>jews actively work to try and wiggle out of their religious laws?
Sadly, they aren't alone in this. The Muz do this as well, as do Christians (I am one). It's human nature to try and rules-lawyer your way out of stuff you don't like. Remember all the times you tried to get one past your parents and what happened when they found out? You'll have a pretty good idea what God decides to put up with on any given day times 8 billion.
That said, the Red Sea Pedestrians have made an ART out of it. If you read both books of the Bible, you'll see that, from the beginning, they have done their utmost to anger and vex the Lord with their bullcrap.
>"He's been gone a couple of weeks, communing with the Lord."
>"Hmm. Well, I guess he's dead. Let's worship Moloch!"
>"WHAT THE HECK ARE YOU MEAT-HEADS DOING?!"
>"Oh, uh, hey, Moses."
>"Hope you idiots like tortillas from Heaven and wandering for 40 years."
>"King David, you are the greatest king of the Jews... so far."
>"Yeah, sure. Hey, look at that hot chick who's all nekkid on the roof. Man, she is SMOKIN'! Go fetch."
>"My king, that is the wife of one of your best soldiers. You have many wives. Why not just let this go?"
>"Well, she's pregnant. I guess the only solution is to have her husband killed in battle."
>"Hello, King David."
>"Hello, Prophet. What can I do you for?"
>"The Lord knows what you did."
>"Hey, the Messiah has finally appeared!"
>"Yes! Okay, everyone! This is not a drill! We're finally going to eat the Romans' lunch and then start taking back everything that is ours! The mighty warrior king of prophecy is here!"
>"Well, He's... He's not so much a mighty warrior as He's a slim man in a robe who is healing sinners of their diseases and injuries."
>"How much is He charging?"
>"He's... He's not."
>"He's not charging for the healing.

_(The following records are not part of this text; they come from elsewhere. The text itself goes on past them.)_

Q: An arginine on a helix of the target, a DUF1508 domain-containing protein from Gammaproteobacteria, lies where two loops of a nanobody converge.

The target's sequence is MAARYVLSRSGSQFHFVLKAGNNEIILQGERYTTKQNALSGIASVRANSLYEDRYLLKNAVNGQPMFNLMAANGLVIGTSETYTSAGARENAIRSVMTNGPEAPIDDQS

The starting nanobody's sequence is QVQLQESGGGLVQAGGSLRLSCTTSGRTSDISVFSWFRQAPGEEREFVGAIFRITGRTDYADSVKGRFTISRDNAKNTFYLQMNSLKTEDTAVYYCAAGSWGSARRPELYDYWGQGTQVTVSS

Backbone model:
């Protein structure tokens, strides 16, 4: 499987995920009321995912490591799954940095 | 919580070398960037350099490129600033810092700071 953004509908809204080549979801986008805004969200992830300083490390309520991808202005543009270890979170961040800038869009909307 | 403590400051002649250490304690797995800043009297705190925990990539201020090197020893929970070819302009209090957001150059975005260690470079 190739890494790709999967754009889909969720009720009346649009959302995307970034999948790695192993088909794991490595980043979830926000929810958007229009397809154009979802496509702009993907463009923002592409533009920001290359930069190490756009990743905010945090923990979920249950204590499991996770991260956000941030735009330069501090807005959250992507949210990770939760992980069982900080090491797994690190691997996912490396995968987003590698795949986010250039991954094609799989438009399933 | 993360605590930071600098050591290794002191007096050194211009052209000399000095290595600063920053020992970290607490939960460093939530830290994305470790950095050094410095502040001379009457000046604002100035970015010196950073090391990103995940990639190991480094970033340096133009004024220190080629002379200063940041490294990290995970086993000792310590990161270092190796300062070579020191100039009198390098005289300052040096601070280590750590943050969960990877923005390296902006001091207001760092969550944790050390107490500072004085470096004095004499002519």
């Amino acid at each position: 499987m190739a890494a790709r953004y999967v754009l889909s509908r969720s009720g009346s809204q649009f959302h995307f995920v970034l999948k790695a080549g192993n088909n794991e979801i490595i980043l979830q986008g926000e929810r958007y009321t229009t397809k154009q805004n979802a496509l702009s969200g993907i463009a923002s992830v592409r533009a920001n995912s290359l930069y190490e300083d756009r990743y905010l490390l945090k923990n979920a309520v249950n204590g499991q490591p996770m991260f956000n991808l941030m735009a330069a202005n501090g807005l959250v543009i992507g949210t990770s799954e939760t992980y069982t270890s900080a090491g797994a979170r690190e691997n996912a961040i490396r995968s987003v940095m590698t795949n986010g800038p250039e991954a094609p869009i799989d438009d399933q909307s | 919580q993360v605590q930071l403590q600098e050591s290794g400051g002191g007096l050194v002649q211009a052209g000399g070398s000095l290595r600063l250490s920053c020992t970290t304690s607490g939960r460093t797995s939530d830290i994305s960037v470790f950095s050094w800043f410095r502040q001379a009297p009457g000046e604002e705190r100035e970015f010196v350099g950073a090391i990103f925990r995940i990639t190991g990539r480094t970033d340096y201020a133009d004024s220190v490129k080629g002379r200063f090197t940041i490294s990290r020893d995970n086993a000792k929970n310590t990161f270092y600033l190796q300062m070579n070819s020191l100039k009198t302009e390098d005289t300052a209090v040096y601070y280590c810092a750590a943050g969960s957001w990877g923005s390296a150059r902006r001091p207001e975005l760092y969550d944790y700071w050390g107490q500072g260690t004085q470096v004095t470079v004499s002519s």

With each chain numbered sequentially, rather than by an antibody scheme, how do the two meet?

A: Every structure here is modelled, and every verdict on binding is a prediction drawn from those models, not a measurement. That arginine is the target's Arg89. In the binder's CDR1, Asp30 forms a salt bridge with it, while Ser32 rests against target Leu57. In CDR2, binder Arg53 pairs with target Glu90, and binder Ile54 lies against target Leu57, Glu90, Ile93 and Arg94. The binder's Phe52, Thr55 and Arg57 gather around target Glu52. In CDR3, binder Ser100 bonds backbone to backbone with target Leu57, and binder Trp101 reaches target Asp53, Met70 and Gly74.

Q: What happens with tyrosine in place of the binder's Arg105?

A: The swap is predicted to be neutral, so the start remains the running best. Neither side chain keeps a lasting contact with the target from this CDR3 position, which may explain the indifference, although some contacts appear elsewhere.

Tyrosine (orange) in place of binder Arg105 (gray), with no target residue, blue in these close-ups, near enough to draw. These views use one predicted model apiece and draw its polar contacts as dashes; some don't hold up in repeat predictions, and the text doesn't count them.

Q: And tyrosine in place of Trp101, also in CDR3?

And He's forgiving sins."
>"Also, He's talking about how we should all love each other."
>"And then He ran into a temple and started kicking all the money-changers in the gooch."

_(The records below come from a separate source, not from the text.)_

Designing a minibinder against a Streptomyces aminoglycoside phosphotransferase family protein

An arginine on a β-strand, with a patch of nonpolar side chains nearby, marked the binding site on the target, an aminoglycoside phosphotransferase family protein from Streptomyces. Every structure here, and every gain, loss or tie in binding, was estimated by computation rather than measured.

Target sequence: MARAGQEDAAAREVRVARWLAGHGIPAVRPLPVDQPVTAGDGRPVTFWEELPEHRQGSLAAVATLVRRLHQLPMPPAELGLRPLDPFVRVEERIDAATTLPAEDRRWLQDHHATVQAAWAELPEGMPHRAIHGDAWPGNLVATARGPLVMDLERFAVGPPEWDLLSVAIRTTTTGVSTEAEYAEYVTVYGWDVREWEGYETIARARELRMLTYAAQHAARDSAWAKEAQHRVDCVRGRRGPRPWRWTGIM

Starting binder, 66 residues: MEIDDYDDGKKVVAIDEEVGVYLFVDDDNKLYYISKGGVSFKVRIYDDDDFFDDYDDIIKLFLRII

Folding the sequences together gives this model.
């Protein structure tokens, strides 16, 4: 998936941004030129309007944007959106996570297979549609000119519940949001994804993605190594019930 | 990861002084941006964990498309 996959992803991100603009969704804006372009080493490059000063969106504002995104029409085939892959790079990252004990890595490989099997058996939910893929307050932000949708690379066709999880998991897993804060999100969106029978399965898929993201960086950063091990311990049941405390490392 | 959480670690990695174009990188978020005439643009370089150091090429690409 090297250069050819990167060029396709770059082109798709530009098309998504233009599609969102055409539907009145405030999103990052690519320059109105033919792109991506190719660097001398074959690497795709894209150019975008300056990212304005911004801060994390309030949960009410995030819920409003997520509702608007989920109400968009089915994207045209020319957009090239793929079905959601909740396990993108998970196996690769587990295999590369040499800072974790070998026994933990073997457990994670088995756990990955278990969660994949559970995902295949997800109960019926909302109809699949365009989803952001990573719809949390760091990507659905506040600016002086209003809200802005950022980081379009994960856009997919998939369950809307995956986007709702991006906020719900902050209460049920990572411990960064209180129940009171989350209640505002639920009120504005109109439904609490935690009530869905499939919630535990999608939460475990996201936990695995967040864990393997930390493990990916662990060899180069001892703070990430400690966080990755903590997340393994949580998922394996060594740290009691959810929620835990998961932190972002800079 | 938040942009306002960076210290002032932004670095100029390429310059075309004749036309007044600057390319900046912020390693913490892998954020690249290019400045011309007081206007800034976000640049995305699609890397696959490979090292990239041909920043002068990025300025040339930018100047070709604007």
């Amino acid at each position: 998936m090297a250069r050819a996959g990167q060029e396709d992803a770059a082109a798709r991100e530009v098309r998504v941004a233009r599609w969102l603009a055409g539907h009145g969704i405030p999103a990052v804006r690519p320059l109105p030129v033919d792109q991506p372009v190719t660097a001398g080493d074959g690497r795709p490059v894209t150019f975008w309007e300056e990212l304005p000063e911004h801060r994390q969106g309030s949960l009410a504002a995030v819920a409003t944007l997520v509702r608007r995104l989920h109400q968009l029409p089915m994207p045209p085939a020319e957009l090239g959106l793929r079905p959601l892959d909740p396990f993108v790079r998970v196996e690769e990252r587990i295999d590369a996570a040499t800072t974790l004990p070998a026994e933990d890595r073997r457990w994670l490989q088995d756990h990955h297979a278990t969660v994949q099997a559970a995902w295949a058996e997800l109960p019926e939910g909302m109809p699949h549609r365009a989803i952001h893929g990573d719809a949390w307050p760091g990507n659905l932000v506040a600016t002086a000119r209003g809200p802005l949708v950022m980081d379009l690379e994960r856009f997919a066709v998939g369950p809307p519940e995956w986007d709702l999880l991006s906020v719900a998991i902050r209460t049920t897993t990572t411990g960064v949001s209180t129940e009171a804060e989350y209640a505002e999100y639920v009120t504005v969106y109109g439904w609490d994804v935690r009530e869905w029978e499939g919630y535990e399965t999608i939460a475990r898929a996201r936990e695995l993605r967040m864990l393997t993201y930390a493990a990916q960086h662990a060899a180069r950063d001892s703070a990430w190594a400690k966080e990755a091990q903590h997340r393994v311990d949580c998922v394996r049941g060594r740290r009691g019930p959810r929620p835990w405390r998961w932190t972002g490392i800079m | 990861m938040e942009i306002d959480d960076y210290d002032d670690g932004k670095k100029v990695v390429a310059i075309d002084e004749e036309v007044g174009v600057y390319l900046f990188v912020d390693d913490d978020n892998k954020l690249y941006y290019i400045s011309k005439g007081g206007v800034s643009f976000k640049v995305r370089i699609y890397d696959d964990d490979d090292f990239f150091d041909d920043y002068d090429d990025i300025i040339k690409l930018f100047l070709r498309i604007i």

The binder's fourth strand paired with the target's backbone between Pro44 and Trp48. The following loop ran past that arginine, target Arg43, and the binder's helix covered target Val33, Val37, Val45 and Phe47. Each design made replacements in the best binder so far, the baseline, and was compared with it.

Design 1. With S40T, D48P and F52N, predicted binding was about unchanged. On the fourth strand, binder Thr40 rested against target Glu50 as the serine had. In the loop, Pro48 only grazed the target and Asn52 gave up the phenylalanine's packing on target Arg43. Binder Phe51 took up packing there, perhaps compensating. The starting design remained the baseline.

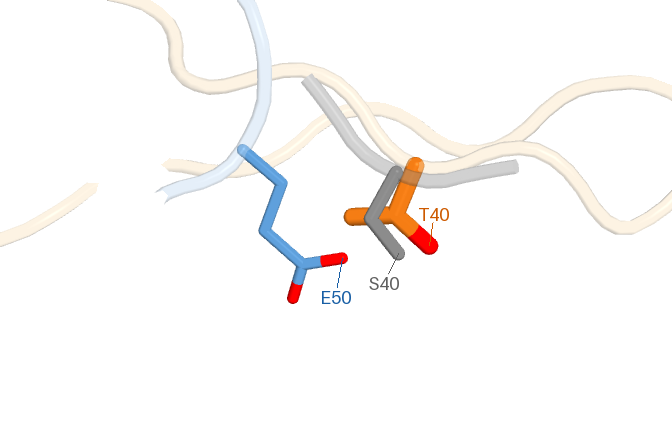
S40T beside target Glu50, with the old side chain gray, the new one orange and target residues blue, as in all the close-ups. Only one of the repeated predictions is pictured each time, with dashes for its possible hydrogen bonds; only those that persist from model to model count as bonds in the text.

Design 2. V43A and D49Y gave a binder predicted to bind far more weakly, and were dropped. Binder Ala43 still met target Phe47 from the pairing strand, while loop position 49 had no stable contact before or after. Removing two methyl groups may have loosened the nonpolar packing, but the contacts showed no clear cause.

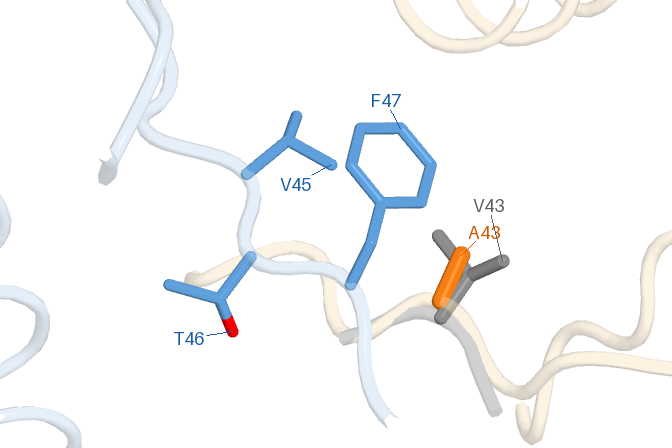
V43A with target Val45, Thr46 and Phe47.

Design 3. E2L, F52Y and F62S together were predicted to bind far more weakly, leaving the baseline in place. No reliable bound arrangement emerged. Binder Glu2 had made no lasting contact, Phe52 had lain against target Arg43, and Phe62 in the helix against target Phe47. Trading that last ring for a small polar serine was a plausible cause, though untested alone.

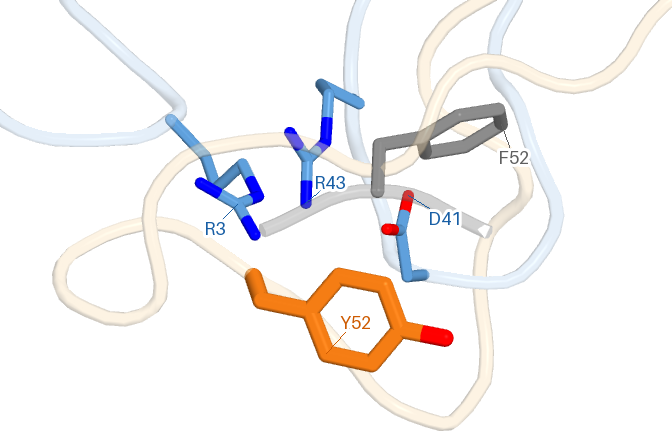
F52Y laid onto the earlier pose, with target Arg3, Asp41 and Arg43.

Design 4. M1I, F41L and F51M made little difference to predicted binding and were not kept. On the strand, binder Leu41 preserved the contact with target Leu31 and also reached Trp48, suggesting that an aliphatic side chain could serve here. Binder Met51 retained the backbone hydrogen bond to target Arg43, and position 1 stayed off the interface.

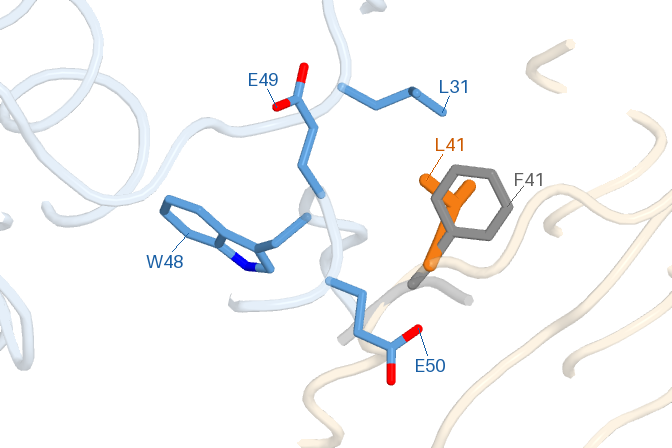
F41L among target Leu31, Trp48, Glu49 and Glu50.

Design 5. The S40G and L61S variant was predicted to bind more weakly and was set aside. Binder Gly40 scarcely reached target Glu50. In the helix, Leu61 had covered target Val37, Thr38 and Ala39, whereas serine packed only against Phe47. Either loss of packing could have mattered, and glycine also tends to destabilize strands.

>"He's moving in on our turf?"
>"No, He's just throwing them all out of the temple."
>"Okay, well, obviously, He's not the Messiah. He's just some crazy guy."
>"But He's fulfilled all the signs of the prophecies of the Messiah!"

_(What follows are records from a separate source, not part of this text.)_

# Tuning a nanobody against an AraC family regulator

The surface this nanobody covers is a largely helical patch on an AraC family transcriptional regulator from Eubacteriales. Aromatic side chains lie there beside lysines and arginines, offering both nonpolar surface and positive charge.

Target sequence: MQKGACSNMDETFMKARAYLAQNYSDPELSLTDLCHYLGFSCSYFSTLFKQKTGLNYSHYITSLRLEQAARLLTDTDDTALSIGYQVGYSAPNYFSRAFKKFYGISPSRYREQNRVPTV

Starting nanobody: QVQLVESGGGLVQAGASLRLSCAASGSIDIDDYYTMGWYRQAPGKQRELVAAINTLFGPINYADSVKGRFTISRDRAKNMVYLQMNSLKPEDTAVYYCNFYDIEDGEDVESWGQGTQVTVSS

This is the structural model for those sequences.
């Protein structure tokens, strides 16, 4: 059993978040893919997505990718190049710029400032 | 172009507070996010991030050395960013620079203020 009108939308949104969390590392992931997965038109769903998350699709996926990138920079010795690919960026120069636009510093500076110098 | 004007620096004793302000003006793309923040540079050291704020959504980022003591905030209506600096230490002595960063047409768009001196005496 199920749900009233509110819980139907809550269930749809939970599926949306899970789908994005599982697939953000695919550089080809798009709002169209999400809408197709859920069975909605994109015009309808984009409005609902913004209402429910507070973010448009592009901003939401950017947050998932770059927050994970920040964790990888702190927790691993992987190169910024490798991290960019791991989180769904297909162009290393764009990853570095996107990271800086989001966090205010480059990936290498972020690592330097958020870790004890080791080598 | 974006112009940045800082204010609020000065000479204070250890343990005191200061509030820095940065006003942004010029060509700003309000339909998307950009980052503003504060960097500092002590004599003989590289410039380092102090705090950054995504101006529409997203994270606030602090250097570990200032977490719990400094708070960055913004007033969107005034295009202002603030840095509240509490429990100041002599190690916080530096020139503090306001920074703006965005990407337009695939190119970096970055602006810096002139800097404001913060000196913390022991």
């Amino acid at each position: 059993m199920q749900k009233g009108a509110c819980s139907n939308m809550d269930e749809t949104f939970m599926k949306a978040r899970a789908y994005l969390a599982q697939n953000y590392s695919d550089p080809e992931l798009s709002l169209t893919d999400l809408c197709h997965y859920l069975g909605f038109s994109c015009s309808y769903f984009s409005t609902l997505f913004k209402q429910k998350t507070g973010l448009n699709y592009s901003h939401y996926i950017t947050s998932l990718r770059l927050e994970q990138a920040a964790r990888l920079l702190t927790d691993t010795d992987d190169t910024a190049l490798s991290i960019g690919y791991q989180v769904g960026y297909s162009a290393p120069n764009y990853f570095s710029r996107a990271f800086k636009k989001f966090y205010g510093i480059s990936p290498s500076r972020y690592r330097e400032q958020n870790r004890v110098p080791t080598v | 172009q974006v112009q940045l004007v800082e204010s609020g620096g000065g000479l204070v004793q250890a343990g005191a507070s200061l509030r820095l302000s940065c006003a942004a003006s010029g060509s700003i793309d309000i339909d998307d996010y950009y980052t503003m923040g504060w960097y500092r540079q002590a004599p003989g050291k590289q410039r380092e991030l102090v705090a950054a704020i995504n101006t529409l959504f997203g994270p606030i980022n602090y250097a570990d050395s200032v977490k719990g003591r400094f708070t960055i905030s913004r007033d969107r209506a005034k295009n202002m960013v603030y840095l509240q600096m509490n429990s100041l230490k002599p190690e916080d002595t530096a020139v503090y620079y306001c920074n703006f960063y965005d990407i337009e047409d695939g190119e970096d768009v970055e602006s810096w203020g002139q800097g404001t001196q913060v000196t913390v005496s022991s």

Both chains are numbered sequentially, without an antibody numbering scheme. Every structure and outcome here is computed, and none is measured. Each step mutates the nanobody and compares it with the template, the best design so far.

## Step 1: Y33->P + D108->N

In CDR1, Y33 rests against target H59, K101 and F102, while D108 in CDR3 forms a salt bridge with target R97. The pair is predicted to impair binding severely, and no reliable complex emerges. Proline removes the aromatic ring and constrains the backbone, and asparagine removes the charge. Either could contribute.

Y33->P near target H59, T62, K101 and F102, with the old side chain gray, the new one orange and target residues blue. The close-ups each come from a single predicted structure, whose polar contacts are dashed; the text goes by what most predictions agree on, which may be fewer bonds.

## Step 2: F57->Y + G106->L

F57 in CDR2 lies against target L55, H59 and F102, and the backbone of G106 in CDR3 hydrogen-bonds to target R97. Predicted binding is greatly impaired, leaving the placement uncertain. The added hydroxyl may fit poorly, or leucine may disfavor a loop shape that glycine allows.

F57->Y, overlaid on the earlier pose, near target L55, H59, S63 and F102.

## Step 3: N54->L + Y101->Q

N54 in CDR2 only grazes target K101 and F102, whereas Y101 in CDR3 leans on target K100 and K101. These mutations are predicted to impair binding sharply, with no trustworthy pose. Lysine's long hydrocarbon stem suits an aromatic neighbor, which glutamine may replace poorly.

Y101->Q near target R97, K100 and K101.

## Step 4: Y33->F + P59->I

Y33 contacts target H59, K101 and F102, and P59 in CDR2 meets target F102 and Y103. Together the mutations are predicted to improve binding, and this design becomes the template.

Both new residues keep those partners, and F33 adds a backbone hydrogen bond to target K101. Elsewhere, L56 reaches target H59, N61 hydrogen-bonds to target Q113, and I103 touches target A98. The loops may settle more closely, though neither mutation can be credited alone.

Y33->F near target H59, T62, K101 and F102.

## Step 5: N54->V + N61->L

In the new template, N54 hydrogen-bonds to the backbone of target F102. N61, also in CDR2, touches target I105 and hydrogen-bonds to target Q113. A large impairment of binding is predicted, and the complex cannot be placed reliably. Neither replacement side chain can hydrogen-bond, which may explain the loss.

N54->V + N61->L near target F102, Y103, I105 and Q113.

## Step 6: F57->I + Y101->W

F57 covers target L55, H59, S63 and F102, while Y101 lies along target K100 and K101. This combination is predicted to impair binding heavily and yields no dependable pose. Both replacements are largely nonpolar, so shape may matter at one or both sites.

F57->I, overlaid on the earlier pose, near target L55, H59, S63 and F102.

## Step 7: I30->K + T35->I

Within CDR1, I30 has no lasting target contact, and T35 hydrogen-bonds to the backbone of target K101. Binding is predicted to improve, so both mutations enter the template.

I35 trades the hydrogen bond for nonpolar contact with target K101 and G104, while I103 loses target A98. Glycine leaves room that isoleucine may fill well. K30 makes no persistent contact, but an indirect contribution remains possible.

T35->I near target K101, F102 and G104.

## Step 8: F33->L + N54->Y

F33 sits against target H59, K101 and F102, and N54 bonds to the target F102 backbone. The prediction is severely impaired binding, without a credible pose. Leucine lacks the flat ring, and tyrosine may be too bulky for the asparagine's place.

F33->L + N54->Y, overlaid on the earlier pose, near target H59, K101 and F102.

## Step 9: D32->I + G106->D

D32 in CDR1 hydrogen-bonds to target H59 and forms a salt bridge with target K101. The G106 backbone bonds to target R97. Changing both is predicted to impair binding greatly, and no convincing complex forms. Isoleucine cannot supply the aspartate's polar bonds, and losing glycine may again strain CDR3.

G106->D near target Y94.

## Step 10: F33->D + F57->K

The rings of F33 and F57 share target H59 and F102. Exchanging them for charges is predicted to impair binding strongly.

>"Yeah, well, we'll send Him to Pilate and let his goons rough this guy up. Messiah or not, I'm not giving up money and power to 'love people.'"
There's really no pleasing them. They've had thousands of years to fall in line and, every single time, they do what they want, instead, confident that God will always forgive "His Chosen." Some of that is basic human nature, as I said, but they go to it with a will that's baffling. I believe it's in the Book of Acts where the Apostles notice that the jews are still being jerks while the goyim are lining up in droves to follow The Word. (((They)))
are in for one heck of a shock, some day.